* **Data to process**

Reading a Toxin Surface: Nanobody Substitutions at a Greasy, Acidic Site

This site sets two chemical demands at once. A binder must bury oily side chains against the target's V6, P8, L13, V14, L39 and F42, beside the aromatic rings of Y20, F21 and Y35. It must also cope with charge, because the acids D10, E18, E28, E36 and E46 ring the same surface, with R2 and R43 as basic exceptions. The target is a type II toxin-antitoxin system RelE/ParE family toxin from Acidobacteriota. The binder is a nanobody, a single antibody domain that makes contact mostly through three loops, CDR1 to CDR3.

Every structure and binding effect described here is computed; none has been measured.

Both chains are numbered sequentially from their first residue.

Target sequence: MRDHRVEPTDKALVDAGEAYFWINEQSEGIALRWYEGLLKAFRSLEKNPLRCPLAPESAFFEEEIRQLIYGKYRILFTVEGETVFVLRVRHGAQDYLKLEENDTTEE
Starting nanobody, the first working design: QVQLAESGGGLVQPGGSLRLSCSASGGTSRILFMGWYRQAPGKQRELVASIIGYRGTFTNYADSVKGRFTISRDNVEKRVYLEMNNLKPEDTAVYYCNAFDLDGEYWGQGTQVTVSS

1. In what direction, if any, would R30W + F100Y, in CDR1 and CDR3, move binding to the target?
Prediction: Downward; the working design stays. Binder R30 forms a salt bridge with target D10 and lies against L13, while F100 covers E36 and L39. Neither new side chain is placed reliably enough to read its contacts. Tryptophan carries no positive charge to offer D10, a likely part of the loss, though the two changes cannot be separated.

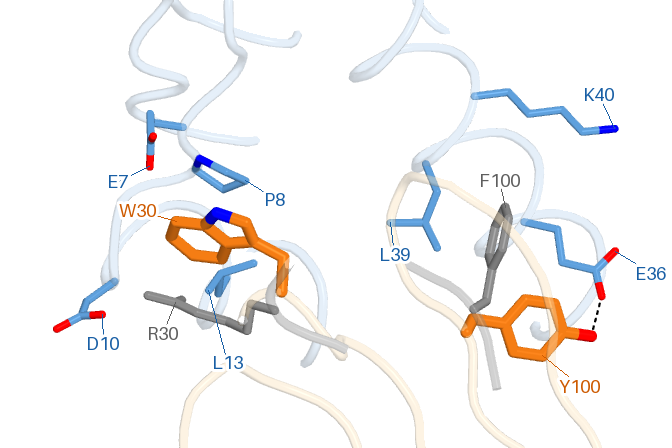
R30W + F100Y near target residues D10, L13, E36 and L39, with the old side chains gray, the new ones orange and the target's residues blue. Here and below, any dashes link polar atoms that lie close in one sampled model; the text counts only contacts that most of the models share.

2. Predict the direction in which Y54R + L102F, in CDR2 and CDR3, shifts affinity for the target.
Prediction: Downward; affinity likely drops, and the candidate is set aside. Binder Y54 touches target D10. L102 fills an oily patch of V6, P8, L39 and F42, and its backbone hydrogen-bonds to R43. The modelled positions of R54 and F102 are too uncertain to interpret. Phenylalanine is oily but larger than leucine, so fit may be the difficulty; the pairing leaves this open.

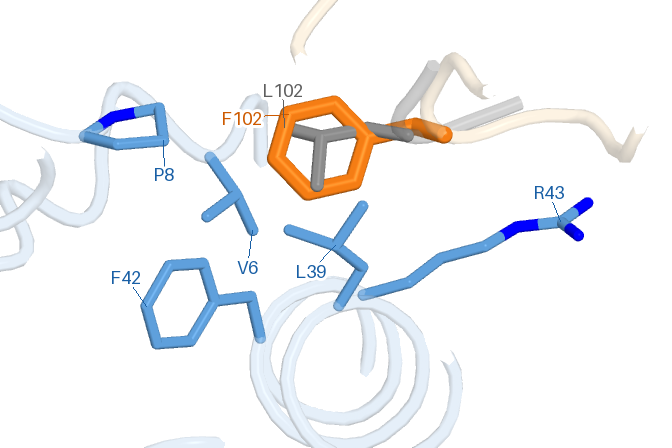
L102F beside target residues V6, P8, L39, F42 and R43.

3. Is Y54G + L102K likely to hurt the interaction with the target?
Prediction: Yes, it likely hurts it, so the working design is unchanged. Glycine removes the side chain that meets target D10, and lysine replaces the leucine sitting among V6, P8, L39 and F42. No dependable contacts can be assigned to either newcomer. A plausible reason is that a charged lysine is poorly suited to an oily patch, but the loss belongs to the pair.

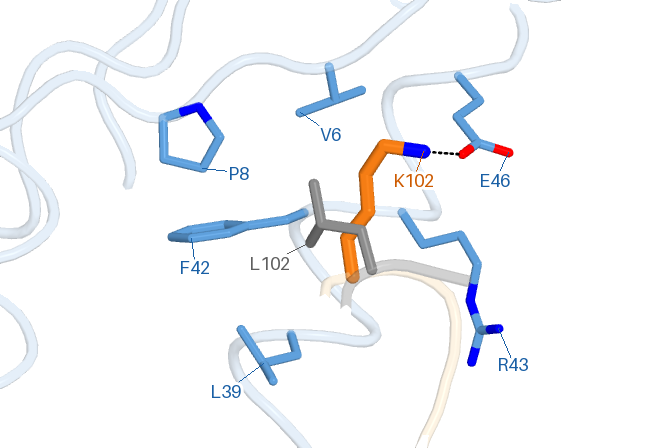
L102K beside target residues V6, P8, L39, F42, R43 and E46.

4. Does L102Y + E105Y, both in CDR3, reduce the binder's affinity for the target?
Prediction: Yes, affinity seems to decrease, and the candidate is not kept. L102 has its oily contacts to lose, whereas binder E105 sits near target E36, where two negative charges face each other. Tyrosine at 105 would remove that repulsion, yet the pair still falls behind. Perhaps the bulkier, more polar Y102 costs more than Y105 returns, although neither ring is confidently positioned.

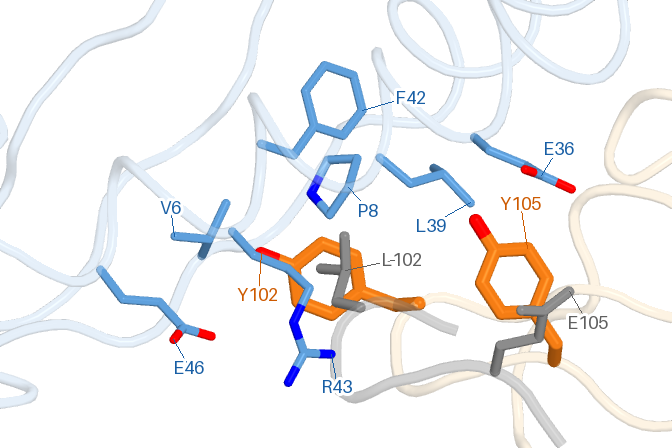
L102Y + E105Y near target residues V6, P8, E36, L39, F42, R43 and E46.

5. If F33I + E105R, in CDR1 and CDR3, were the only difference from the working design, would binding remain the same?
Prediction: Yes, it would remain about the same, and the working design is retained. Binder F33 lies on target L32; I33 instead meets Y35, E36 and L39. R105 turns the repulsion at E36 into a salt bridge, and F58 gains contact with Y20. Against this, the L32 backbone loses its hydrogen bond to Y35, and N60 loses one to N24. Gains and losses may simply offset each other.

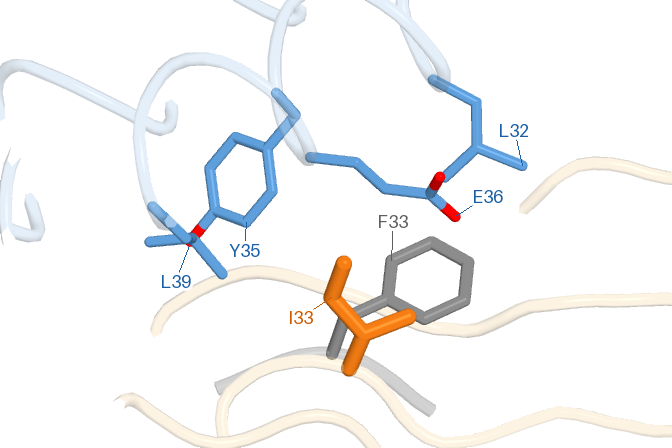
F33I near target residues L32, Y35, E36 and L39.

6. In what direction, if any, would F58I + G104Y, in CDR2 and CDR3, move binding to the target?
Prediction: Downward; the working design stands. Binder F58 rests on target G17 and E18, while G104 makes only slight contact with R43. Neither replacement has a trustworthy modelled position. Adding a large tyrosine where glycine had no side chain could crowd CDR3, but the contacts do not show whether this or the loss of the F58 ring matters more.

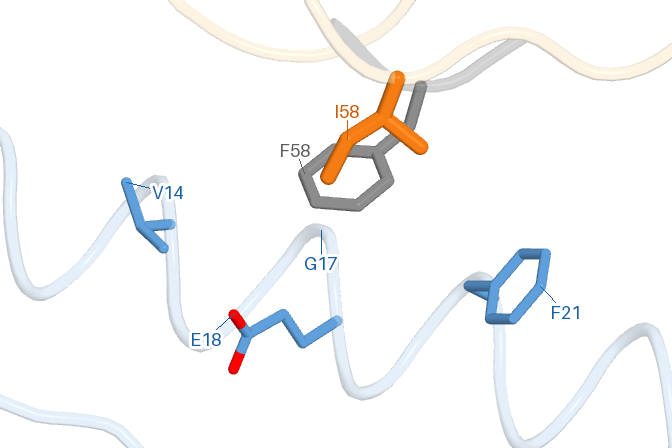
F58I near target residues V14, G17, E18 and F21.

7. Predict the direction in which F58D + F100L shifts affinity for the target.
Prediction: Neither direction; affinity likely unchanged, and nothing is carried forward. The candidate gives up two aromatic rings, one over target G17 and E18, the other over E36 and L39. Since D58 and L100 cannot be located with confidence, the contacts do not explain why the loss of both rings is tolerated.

* **Your task**
Repeat all the records above exactly, leaving out any pictures.

* **Answer section**
Reading a Toxin Surface: Nanobody Substitutions at a Greasy, Acidic Site

This site sets two chemical demands at once. A binder must bury oily side chains against the target's V6, P8, L13, V14, L39 and F42, beside the aromatic rings of Y20, F21 and Y35. It must also cope with charge, because the acids D10, E18, E28, E36 and E46 ring the same surface, with R2 and R43 as basic exceptions. The target is a type II toxin-antitoxin system RelE/ParE family toxin from Acidobacteriota. The binder is a nanobody, a single antibody domain that makes contact mostly through three loops, CDR1 to CDR3.

Every structure and binding effect described here is computed; none has been measured.

Both chains are numbered sequentially from their first residue.

Target sequence: MRDHRVEPTDKALVDAGEAYFWINEQSEGIALRWYEGLLKAFRSLEKNPLRCPLAPESAFFEEEIRQLIYGKYRILFTVEGETVFVLRVRHGAQDYLKLEENDTTEE
Starting nanobody, the first working design: QVQLAESGGGLVQPGGSLRLSCSASGGTSRILFMGWYRQAPGKQRELVASIIGYRGTFTNYADSVKGRFTISRDNVEKRVYLEMNNLKPEDTAVYYCNAFDLDGEYWGQGTQVTVSS

1. In what direction, if any, would R30W + F100Y, in CDR1 and CDR3, move binding to the target?
Prediction: Downward; the working design stays. Binder R30 forms a salt bridge with target D10 and lies against L13, while F100 covers E36 and L39. Neither new side chain is placed reliably enough to read its contacts. Tryptophan carries no positive charge to offer D10, a likely part of the loss, though the two changes cannot be separated.

R30W + F100Y near target residues D10, L13, E36 and L39, with the old side chains gray, the new ones orange and the target's residues blue. Here and below, any dashes link polar atoms that lie close in one sampled model; the text counts only contacts that most of the models share.

2. Predict the direction in which Y54R + L102F, in CDR2 and CDR3, shifts affinity for the target.
Prediction: Downward; affinity likely drops, and the candidate is set aside. Binder Y54 touches target D10. L102 fills an oily patch of V6, P8, L39 and F42, and its backbone hydrogen-bonds to R43. The modelled positions of R54 and F102 are too uncertain to interpret. Phenylalanine is oily but larger than leucine, so fit may be the difficulty; the pairing leaves this open.

L102F beside target residues V6, P8, L39, F42 and R43.

3. Is Y54G + L102K likely to hurt the interaction with the target?
Prediction: Yes, it likely hurts it, so the working design is unchanged. Glycine removes the side chain that meets target D10, and lysine replaces the leucine sitting among V6, P8, L39 and F42. No dependable contacts can be assigned to either newcomer. A plausible reason is that a charged lysine is poorly suited to an oily patch, but the loss belongs to the pair.

L102K beside target residues V6, P8, L39, F42, R43 and E46.

4. Does L102Y + E105Y, both in CDR3, reduce the binder's affinity for the target?
Prediction: Yes, affinity seems to decrease, and the candidate is not kept. L102 has its oily contacts to lose, whereas binder E105 sits near target E36, where two negative charges face each other. Tyrosine at 105 would remove that repulsion, yet the pair still falls behind. Perhaps the bulkier, more polar Y102 costs more than Y105 returns, although neither ring is confidently positioned.

L102Y + E105Y near target residues V6, P8, E36, L39, F42, R43 and E46.

5. If F33I + E105R, in CDR1 and CDR3, were the only difference from the working design, would binding remain the same?
Prediction: Yes, it would remain about the same, and the working design is retained. Binder F33 lies on target L32; I33 instead meets Y35, E36 and L39. R105 turns the repulsion at E36 into a salt bridge, and F58 gains contact with Y20. Against this, the L32 backbone loses its hydrogen bond to Y35, and N60 loses one to N24. Gains and losses may simply offset each other.

F33I near target residues L32, Y35, E36 and L39.

6. In what direction, if any, would F58I + G104Y, in CDR2 and CDR3, move binding to the target?
Prediction: Downward; the working design stands. Binder F58 rests on target G17 and E18, while G104 makes only slight contact with R43. Neither replacement has a trustworthy modelled position. Adding a large tyrosine where glycine had no side chain could crowd CDR3, but the contacts do not show whether this or the loss of the F58 ring matters more.

F58I near target residues V14, G17, E18 and F21.

7. Predict the direction in which F58D + F100L shifts affinity for the target.
Prediction: Neither direction; affinity likely unchanged, and nothing is carried forward. The candidate gives up two aromatic rings, one over target G17 and E18, the other over E36 and L39. Since D58 and L100 cannot be located with confidence, the contacts do not explain why the loss of both rings is tolerated.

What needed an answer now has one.